§ What is required: Here is a listing. Write it out again without a single difference.

=====

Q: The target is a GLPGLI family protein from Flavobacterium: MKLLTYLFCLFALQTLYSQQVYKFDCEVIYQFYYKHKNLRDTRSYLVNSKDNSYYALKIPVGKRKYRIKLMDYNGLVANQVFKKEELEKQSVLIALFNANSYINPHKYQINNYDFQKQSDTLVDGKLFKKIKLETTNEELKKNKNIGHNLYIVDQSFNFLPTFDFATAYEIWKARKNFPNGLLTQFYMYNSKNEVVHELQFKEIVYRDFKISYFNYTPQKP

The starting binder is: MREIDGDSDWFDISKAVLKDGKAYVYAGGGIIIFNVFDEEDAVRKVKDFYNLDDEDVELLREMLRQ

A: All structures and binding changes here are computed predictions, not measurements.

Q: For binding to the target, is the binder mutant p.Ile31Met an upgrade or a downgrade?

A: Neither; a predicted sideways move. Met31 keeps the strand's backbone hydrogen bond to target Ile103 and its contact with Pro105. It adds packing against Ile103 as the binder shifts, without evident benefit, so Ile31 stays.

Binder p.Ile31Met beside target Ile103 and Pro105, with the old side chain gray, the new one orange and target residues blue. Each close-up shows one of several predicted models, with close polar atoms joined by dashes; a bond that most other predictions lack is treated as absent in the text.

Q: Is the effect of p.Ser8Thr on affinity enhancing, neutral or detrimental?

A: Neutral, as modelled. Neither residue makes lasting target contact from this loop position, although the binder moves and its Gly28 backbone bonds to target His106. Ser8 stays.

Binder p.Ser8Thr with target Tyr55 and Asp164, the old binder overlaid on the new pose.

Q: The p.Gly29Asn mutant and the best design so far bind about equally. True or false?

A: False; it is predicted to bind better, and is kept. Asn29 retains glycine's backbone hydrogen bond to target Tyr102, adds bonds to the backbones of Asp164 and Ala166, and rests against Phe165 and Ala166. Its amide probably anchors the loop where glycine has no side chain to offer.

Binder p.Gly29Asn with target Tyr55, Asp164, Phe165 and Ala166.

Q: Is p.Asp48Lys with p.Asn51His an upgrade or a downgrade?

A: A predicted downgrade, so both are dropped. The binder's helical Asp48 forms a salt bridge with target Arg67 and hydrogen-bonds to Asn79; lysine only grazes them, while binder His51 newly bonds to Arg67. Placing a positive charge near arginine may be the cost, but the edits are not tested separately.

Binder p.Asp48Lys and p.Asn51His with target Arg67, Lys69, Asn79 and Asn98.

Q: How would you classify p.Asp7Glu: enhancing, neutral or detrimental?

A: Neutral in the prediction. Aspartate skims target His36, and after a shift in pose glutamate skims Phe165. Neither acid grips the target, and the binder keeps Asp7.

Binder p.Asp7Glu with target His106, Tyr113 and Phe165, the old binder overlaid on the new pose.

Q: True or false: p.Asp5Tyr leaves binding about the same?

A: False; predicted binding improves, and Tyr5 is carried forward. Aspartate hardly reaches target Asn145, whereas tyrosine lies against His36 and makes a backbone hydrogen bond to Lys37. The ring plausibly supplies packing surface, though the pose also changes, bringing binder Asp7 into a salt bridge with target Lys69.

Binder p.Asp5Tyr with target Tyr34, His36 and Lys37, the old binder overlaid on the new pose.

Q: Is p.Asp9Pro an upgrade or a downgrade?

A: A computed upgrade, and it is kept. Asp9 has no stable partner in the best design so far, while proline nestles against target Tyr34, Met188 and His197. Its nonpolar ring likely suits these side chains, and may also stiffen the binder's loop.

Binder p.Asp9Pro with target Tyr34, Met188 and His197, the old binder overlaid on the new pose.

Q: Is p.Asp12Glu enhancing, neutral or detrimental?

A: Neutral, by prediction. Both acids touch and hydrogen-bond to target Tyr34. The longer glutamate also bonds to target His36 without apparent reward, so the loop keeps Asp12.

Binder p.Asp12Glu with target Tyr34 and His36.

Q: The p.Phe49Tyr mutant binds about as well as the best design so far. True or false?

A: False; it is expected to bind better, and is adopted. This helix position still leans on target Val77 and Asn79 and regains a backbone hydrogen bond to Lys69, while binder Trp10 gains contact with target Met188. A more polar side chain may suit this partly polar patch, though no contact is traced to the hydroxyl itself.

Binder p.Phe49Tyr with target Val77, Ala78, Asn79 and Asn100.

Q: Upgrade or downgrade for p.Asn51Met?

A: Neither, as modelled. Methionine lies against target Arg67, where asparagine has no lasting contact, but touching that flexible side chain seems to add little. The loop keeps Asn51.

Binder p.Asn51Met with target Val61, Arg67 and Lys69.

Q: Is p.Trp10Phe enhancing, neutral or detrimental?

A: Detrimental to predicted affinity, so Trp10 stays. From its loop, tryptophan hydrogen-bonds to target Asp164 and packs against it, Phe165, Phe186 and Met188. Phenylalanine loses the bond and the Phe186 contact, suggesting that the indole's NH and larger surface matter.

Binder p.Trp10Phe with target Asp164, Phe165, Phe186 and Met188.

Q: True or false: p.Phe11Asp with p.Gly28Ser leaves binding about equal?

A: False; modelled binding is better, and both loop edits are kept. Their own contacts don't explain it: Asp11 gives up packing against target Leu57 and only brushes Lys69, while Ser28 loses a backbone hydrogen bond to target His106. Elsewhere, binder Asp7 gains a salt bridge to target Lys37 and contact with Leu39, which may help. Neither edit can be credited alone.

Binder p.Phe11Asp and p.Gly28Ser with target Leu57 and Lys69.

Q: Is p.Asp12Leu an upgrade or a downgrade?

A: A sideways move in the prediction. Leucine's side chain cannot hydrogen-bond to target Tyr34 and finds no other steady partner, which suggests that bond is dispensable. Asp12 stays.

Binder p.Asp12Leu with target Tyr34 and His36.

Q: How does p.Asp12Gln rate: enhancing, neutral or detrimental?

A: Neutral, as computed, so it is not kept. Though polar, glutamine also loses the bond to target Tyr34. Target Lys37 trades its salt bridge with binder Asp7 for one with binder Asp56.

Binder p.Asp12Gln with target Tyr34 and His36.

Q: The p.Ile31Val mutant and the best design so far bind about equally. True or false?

=====

§ Answer to the exercise:
Q: The target is a GLPGLI family protein from Flavobacterium: MKLLTYLFCLFALQTLYSQQVYKFDCEVIYQFYYKHKNLRDTRSYLVNSKDNSYYALKIPVGKRKYRIKLMDYNGLVANQVFKKEELEKQSVLIALFNANSYINPHKYQINNYDFQKQSDTLVDGKLFKKIKLETTNEELKKNKNIGHNLYIVDQSFNFLPTFDFATAYEIWKARKNFPNGLLTQFYMYNSKNEVVHELQFKEIVYRDFKISYFNYTPQKP

The starting binder is: MREIDGDSDWFDISKAVLKDGKAYVYAGGGIIIFNVFDEEDAVRKVKDFYNLDDEDVELLREMLRQ

A: All structures and binding changes here are computed predictions, not measurements.

Q: For binding to the target, is the binder mutant p.Ile31Met an upgrade or a downgrade?

A: Neither; a predicted sideways move. Met31 keeps the strand's backbone hydrogen bond to target Ile103 and its contact with Pro105. It adds packing against Ile103 as the binder shifts, without evident benefit, so Ile31 stays.

Binder p.Ile31Met beside target Ile103 and Pro105, with the old side chain gray, the new one orange and target residues blue. Each close-up shows one of several predicted models, with close polar atoms joined by dashes; a bond that most other predictions lack is treated as absent in the text.

Q: Is the effect of p.Ser8Thr on affinity enhancing, neutral or detrimental?

A: Neutral, as modelled. Neither residue makes lasting target contact from this loop position, although the binder moves and its Gly28 backbone bonds to target His106. Ser8 stays.

Binder p.Ser8Thr with target Tyr55 and Asp164, the old binder overlaid on the new pose.

Q: The p.Gly29Asn mutant and the best design so far bind about equally. True or false?

A: False; it is predicted to bind better, and is kept. Asn29 retains glycine's backbone hydrogen bond to target Tyr102, adds bonds to the backbones of Asp164 and Ala166, and rests against Phe165 and Ala166. Its amide probably anchors the loop where glycine has no side chain to offer.

Binder p.Gly29Asn with target Tyr55, Asp164, Phe165 and Ala166.

Q: Is p.Asp48Lys with p.Asn51His an upgrade or a downgrade?

A: A predicted downgrade, so both are dropped. The binder's helical Asp48 forms a salt bridge with target Arg67 and hydrogen-bonds to Asn79; lysine only grazes them, while binder His51 newly bonds to Arg67. Placing a positive charge near arginine may be the cost, but the edits are not tested separately.

Binder p.Asp48Lys and p.Asn51His with target Arg67, Lys69, Asn79 and Asn98.

Q: How would you classify p.Asp7Glu: enhancing, neutral or detrimental?

A: Neutral in the prediction. Aspartate skims target His36, and after a shift in pose glutamate skims Phe165. Neither acid grips the target, and the binder keeps Asp7.

Binder p.Asp7Glu with target His106, Tyr113 and Phe165, the old binder overlaid on the new pose.

Q: True or false: p.Asp5Tyr leaves binding about the same?

A: False; predicted binding improves, and Tyr5 is carried forward. Aspartate hardly reaches target Asn145, whereas tyrosine lies against His36 and makes a backbone hydrogen bond to Lys37. The ring plausibly supplies packing surface, though the pose also changes, bringing binder Asp7 into a salt bridge with target Lys69.

Binder p.Asp5Tyr with target Tyr34, His36 and Lys37, the old binder overlaid on the new pose.

Q: Is p.Asp9Pro an upgrade or a downgrade?

A: A computed upgrade, and it is kept. Asp9 has no stable partner in the best design so far, while proline nestles against target Tyr34, Met188 and His197. Its nonpolar ring likely suits these side chains, and may also stiffen the binder's loop.

Binder p.Asp9Pro with target Tyr34, Met188 and His197, the old binder overlaid on the new pose.

Q: Is p.Asp12Glu enhancing, neutral or detrimental?

A: Neutral, by prediction. Both acids touch and hydrogen-bond to target Tyr34. The longer glutamate also bonds to target His36 without apparent reward, so the loop keeps Asp12.

Binder p.Asp12Glu with target Tyr34 and His36.

Q: The p.Phe49Tyr mutant binds about as well as the best design so far. True or false?

A: False; it is expected to bind better, and is adopted. This helix position still leans on target Val77 and Asn79 and regains a backbone hydrogen bond to Lys69, while binder Trp10 gains contact with target Met188. A more polar side chain may suit this partly polar patch, though no contact is traced to the hydroxyl itself.

Binder p.Phe49Tyr with target Val77, Ala78, Asn79 and Asn100.

Q: Upgrade or downgrade for p.Asn51Met?

A: Neither, as modelled. Methionine lies against target Arg67, where asparagine has no lasting contact, but touching that flexible side chain seems to add little. The loop keeps Asn51.

Binder p.Asn51Met with target Val61, Arg67 and Lys69.

Q: Is p.Trp10Phe enhancing, neutral or detrimental?

A: Detrimental to predicted affinity, so Trp10 stays. From its loop, tryptophan hydrogen-bonds to target Asp164 and packs against it, Phe165, Phe186 and Met188. Phenylalanine loses the bond and the Phe186 contact, suggesting that the indole's NH and larger surface matter.

Binder p.Trp10Phe with target Asp164, Phe165, Phe186 and Met188.

Q: True or false: p.Phe11Asp with p.Gly28Ser leaves binding about equal?

A: False; modelled binding is better, and both loop edits are kept. Their own contacts don't explain it: Asp11 gives up packing against target Leu57 and only brushes Lys69, while Ser28 loses a backbone hydrogen bond to target His106. Elsewhere, binder Asp7 gains a salt bridge to target Lys37 and contact with Leu39, which may help. Neither edit can be credited alone.

Binder p.Phe11Asp and p.Gly28Ser with target Leu57 and Lys69.

Q: Is p.Asp12Leu an upgrade or a downgrade?

A: A sideways move in the prediction. Leucine's side chain cannot hydrogen-bond to target Tyr34 and finds no other steady partner, which suggests that bond is dispensable. Asp12 stays.

Binder p.Asp12Leu with target Tyr34 and His36.

Q: How does p.Asp12Gln rate: enhancing, neutral or detrimental?

A: Neutral, as computed, so it is not kept. Though polar, glutamine also loses the bond to target Tyr34. Target Lys37 trades its salt bridge with binder Asp7 for one with binder Asp56.

Binder p.Asp12Gln with target Tyr34 and His36.

Q: The p.Ile31Val mutant and the best design so far bind about equally. True or false?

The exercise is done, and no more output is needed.